The stories, the connections you create, while not better than candid photos, are just different and can add another layer to your photography and the stories you are trying to tell. Just take a look at what portraits have done for the work of Alec Soth and Nick Meyer.

Only Focusing on People

Jim Steel

Similar to the previous comment, it’s easy to forget that there’s a whole different side to street photography that doesn’t have people in the frame. Capturing backgrounds, details, mundane moments – those can be very important for your ability to tell a complete story, or just to share a feeling.

Turn your brain off from focusing on people occasionally and just look around at everything else for a while

Limit Yourself


This comment is more related to city photographers. Sometimes the larger the place and the more action there is, the less focused we can become.

Whereas a photographer in a smaller town or area often has a set place to explore intimately, a city photographer can go anywhere at anytime and hope to find some exciting content.

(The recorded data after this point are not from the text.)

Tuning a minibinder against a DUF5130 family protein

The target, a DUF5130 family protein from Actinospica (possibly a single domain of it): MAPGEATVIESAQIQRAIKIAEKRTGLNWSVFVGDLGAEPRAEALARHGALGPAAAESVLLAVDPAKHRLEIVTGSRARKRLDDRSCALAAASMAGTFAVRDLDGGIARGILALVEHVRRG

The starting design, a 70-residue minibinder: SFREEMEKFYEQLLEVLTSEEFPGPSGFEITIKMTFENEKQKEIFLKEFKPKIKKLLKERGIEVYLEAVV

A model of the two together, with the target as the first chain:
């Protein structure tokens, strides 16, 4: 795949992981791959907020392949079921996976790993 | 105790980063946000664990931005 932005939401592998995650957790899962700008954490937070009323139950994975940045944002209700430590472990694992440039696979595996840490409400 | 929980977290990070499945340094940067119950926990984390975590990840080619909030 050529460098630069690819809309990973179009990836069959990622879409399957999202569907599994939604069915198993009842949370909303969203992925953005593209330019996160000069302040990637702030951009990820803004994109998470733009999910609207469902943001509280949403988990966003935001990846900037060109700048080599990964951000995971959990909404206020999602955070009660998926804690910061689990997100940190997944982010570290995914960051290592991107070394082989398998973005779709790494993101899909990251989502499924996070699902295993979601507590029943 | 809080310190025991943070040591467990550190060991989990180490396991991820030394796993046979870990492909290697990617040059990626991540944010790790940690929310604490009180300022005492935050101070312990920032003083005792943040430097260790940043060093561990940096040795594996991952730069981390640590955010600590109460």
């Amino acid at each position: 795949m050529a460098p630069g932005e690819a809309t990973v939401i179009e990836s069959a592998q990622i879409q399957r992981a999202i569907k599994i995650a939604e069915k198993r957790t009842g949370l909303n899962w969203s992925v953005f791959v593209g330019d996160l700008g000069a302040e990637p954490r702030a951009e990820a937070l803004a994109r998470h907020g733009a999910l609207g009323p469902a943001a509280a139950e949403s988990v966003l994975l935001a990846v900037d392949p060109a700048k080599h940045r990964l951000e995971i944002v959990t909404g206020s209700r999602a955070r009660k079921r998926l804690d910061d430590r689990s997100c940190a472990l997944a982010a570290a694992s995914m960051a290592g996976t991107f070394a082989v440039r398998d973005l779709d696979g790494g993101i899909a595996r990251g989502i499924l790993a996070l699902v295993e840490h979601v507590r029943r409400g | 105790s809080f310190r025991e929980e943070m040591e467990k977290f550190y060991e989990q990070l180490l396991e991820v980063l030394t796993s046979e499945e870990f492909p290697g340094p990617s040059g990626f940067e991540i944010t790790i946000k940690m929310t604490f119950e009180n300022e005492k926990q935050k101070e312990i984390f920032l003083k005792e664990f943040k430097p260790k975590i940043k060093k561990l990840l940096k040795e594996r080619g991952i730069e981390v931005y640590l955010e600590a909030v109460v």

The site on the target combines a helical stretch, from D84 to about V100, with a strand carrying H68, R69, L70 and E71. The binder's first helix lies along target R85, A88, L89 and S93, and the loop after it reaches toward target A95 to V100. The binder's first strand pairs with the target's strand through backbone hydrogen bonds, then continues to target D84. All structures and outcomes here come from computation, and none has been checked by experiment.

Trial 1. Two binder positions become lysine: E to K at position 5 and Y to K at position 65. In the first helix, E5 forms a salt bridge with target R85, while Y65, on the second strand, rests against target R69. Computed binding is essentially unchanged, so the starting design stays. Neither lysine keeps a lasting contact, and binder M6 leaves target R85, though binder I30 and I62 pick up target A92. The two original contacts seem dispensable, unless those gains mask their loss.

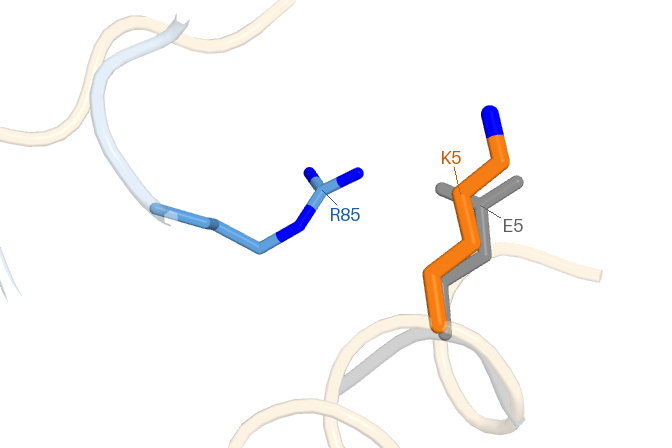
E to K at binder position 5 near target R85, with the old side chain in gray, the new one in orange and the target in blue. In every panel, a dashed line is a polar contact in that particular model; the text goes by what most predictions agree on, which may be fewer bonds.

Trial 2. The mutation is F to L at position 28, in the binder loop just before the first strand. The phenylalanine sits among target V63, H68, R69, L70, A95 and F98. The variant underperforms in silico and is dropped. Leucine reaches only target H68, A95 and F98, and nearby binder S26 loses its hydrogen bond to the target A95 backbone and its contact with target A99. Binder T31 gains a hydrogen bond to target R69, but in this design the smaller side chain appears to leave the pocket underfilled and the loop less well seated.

Instead of thinking of a city as one big whole, think of it as a variety of small neighborhoods. Limit yourself to a small area to focus on. This practice will open your eyes to really get to know the place. I think you’ll find a lot more by doing this.

Go Off the Beaten Path

Paul Barretta

Cities have quiet areas too – and they can be incredibly interesting. Go in the opposite direction that you usually do. Escape the crowds. Hop a train to a random stop. Shake things up a bit with where you usually shoot.

And this tip doesn’t just relate to cities. Wherever you are, break out of your routine and go someplace different, wherever that may be.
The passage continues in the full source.